結合テストとは、システム・ソフトウェアの部品・機能であるモジュールのテスト後に実施されるテストです。結合テストの目的は、設計書に基づいて各モジュールを組み合わせた際に、仕様書通りに動作するかを検証することです。

結合テストの前に、個別のモジュールに対して行うテストを「単体テスト」と言います。単体テストは個別のモジュールに対して行う一方、結合テストはモジュール同士を接続するインターフェースに対して行う点が特徴です。

単体テストとは?メリット・デメリットと手法から3つの注意点まで

1-1 結合テストの代表的な種類

結合テストには、目的や実施方法が異なる3種類のテストがあります。各テストの内容や意義を理解し、目的に応じて適切なテストを実施することが重要です。

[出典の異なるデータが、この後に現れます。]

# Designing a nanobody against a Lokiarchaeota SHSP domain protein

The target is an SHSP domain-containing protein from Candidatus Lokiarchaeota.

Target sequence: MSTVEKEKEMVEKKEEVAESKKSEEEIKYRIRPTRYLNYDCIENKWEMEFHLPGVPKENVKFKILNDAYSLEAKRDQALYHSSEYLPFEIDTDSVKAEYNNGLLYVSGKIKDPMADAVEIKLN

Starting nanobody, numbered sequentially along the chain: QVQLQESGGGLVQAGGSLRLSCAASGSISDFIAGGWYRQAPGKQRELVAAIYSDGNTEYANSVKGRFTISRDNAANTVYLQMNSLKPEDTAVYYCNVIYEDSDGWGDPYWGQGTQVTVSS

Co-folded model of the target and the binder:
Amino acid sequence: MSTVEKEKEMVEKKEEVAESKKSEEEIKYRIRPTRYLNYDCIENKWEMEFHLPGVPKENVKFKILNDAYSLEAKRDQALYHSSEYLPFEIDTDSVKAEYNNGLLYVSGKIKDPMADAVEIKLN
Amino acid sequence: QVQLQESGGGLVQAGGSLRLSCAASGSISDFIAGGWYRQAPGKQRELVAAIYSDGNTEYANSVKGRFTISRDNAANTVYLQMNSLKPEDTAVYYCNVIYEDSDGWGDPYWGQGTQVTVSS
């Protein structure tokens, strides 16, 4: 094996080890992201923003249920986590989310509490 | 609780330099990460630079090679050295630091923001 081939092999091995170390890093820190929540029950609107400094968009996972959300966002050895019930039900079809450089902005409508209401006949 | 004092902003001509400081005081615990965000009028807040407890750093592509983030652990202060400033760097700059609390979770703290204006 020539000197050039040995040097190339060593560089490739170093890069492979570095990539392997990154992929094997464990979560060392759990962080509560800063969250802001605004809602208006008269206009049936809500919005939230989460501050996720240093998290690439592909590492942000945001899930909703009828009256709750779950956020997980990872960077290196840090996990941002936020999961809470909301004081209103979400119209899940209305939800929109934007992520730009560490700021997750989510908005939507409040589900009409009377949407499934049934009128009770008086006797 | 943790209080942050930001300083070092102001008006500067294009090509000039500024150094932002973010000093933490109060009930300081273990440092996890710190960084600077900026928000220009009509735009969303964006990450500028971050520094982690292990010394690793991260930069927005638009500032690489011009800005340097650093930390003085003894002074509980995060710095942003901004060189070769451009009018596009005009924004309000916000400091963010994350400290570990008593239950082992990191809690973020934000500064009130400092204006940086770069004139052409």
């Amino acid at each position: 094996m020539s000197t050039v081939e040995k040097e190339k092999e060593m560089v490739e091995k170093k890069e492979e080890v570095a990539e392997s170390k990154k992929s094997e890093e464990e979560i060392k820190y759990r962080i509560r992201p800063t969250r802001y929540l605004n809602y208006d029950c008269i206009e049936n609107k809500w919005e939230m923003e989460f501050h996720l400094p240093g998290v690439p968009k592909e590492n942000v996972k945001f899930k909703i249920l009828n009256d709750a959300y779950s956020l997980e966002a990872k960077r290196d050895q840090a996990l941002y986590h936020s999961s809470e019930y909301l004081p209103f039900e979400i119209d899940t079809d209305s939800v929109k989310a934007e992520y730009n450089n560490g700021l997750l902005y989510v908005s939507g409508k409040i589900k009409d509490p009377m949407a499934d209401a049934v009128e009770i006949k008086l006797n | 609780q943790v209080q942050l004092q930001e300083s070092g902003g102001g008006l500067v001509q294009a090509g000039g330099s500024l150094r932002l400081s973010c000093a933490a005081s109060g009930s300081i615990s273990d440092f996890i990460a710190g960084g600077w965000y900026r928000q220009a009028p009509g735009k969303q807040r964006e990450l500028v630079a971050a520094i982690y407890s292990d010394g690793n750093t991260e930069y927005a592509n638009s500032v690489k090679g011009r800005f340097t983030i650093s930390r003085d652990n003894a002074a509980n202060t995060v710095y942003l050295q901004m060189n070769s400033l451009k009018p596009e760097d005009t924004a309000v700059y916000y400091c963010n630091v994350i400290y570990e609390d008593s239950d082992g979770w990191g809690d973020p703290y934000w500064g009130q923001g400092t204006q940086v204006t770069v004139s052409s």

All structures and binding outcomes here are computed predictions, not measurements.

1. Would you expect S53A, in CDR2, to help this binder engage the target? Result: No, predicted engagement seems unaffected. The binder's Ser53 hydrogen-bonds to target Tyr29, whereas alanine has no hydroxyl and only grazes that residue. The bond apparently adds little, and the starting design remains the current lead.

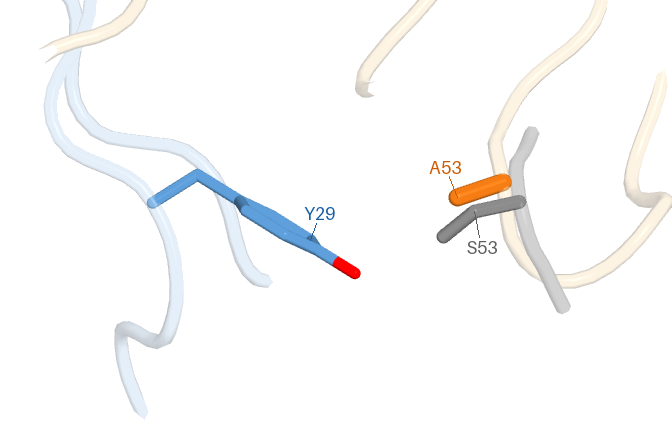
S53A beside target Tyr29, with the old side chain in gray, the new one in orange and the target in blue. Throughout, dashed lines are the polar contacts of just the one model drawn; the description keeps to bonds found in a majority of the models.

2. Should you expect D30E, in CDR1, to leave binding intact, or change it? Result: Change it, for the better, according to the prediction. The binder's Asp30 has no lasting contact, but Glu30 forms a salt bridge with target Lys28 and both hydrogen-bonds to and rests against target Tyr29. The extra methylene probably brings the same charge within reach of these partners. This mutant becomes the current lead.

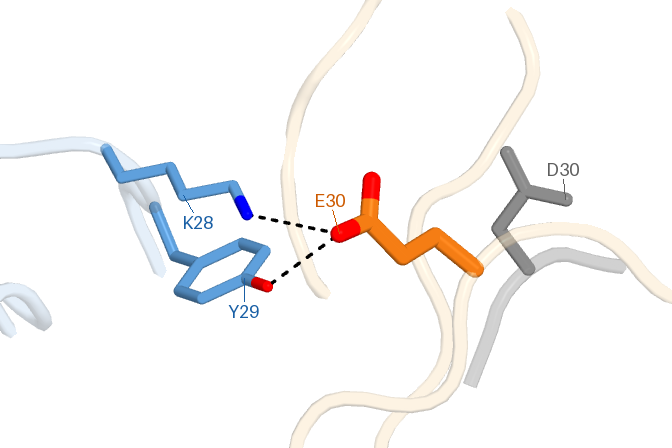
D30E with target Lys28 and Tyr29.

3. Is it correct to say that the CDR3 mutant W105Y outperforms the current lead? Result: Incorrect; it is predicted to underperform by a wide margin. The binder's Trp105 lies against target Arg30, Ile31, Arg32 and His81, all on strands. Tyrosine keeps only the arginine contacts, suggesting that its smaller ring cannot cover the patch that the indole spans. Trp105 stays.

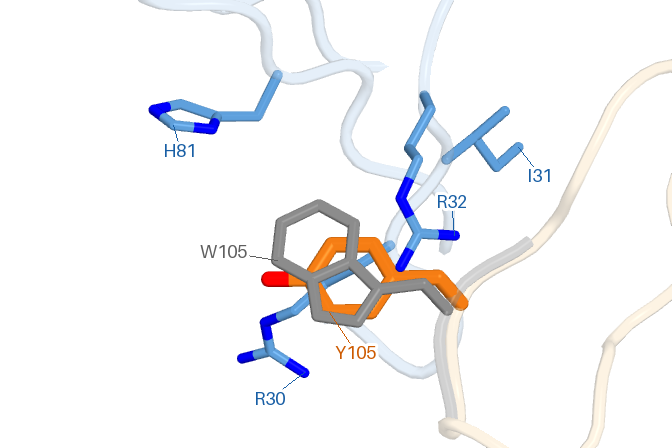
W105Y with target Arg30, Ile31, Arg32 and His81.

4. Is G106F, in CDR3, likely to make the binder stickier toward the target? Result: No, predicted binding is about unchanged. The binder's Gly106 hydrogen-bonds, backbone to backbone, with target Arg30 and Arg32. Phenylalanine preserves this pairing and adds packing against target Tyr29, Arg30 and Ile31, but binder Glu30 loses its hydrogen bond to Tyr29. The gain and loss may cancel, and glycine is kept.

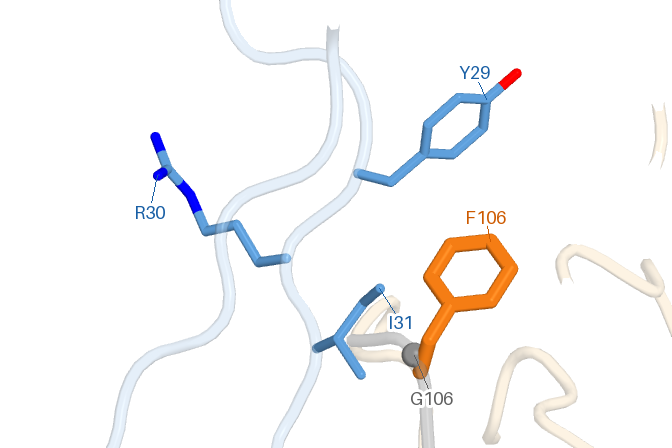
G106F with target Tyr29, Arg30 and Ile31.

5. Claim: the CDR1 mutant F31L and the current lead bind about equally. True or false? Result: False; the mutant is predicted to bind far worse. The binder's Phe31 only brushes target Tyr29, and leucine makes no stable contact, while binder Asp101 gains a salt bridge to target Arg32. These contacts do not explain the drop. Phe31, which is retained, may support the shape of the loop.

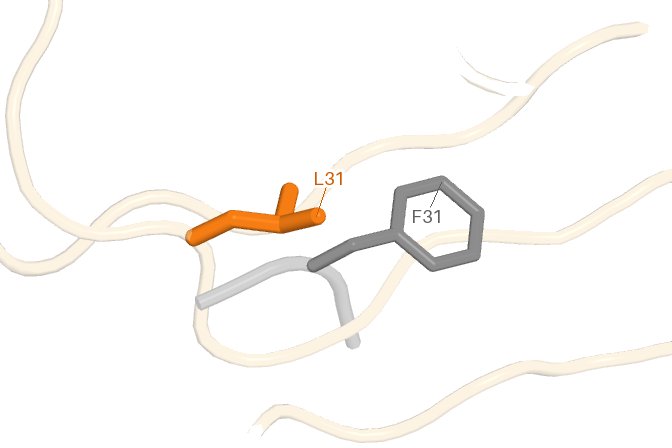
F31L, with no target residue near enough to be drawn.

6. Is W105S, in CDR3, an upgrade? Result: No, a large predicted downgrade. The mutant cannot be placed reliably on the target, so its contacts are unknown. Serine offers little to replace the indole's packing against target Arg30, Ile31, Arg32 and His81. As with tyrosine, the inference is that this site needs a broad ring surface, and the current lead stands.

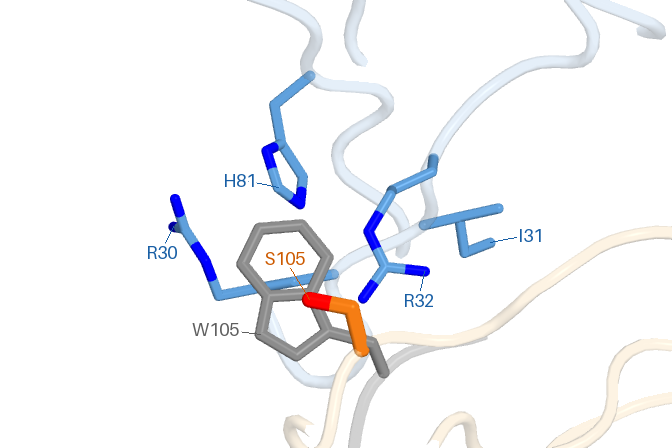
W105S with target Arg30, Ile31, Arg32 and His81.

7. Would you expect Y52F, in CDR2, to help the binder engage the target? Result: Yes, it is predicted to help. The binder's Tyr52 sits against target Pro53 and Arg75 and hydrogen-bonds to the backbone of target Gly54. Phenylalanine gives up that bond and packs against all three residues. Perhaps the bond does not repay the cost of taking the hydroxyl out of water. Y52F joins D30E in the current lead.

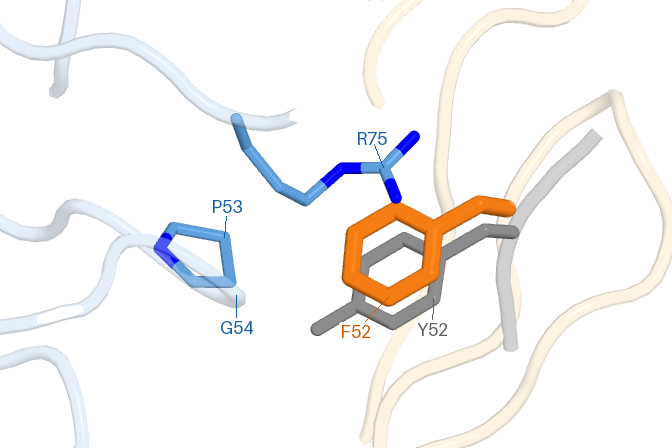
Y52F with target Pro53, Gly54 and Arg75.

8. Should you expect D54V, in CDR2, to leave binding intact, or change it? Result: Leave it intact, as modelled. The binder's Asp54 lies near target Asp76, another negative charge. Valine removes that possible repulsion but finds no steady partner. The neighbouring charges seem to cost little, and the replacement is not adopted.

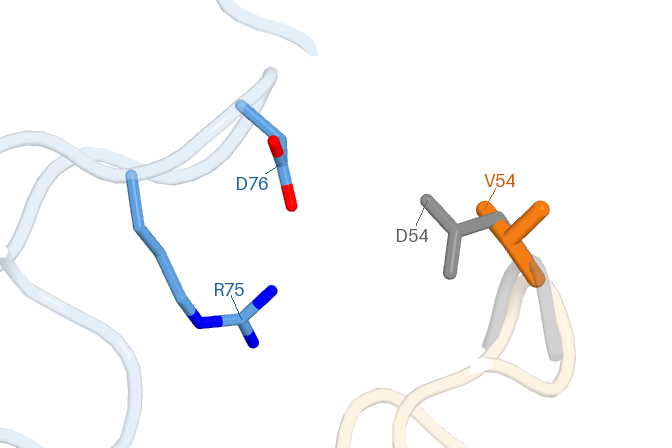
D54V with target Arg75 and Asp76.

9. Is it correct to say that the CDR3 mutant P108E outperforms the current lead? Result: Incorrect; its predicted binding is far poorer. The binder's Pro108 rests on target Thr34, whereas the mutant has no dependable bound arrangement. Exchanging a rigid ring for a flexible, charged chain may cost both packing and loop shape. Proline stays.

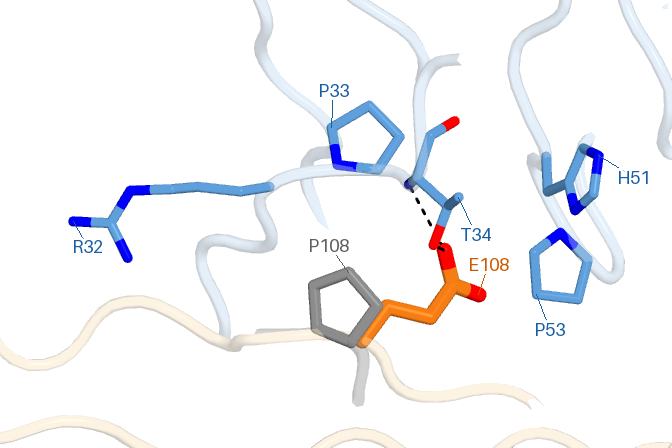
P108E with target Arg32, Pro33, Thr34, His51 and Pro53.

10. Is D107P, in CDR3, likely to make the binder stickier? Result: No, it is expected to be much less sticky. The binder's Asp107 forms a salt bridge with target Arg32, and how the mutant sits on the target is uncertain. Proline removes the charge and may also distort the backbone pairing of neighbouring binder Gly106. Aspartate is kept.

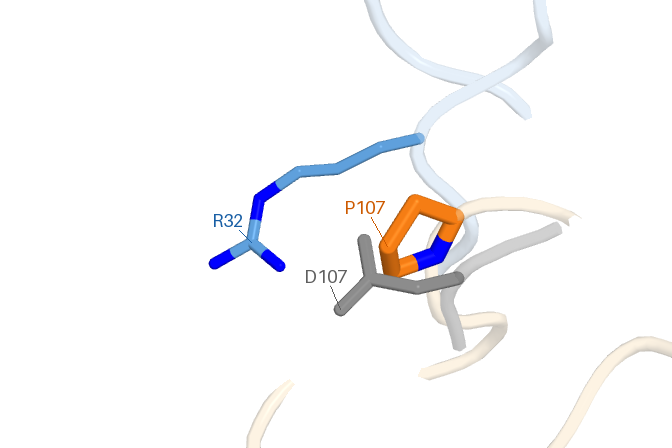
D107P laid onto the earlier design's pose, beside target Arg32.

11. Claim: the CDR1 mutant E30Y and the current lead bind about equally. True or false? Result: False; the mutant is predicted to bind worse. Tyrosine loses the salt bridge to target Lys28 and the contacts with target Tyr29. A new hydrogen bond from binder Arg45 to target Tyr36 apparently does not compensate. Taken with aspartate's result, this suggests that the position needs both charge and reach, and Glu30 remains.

インターフェーステスト個々のモジュールが仕様書通りに連携するかどうかを検証するためのテストです。各モジュール間のデータの引渡しや、連携が正常に行われるかどうかに重点を置いて検証を行います。
業務シナリオテスト具体的な業務を想定したシナリオをもとに、動作確認を行うテストです。実際の業務ではユーザーがイレギュラーな操作を行うことがあり、開発者が想定した操作でテストを行うだけでは検出しきれない不具合が発生する恐れがあります。そのため、意図的にイレギュラーな操作をシナリオに組み入れて不具合を検出します。
負荷テスト別名ロードテストとも呼ばれる手法で、システムの耐久性を検証するためのテストです。システムに意図的に負荷をかけ、動作が停止したりパフォーマンスが低下したりしないか、想定される連続稼働時間内にシステムダウンしないかなどの検証を行います。

1-2 結合テストのメリット・デメリット

結合テストで得られるメリットは、以下の通りです。

単体テストの弱点を補える結合テストを実施することで、モジュール間の連携部分を検証できないという単体テストの弱点を補うことが可能です。
致命的な不具合を洗い出せる単体テストでは洗い出せない連携部分の不具合には、致命的なものもあります。結合テストを行うことで、想定外の不具合による手戻りを防ぎ、後の工程に大きなリスクを残さずに開発を進められます。致命的な不具合を未然に防げば、システム・ソフトウェアの品質を高めることも可能です。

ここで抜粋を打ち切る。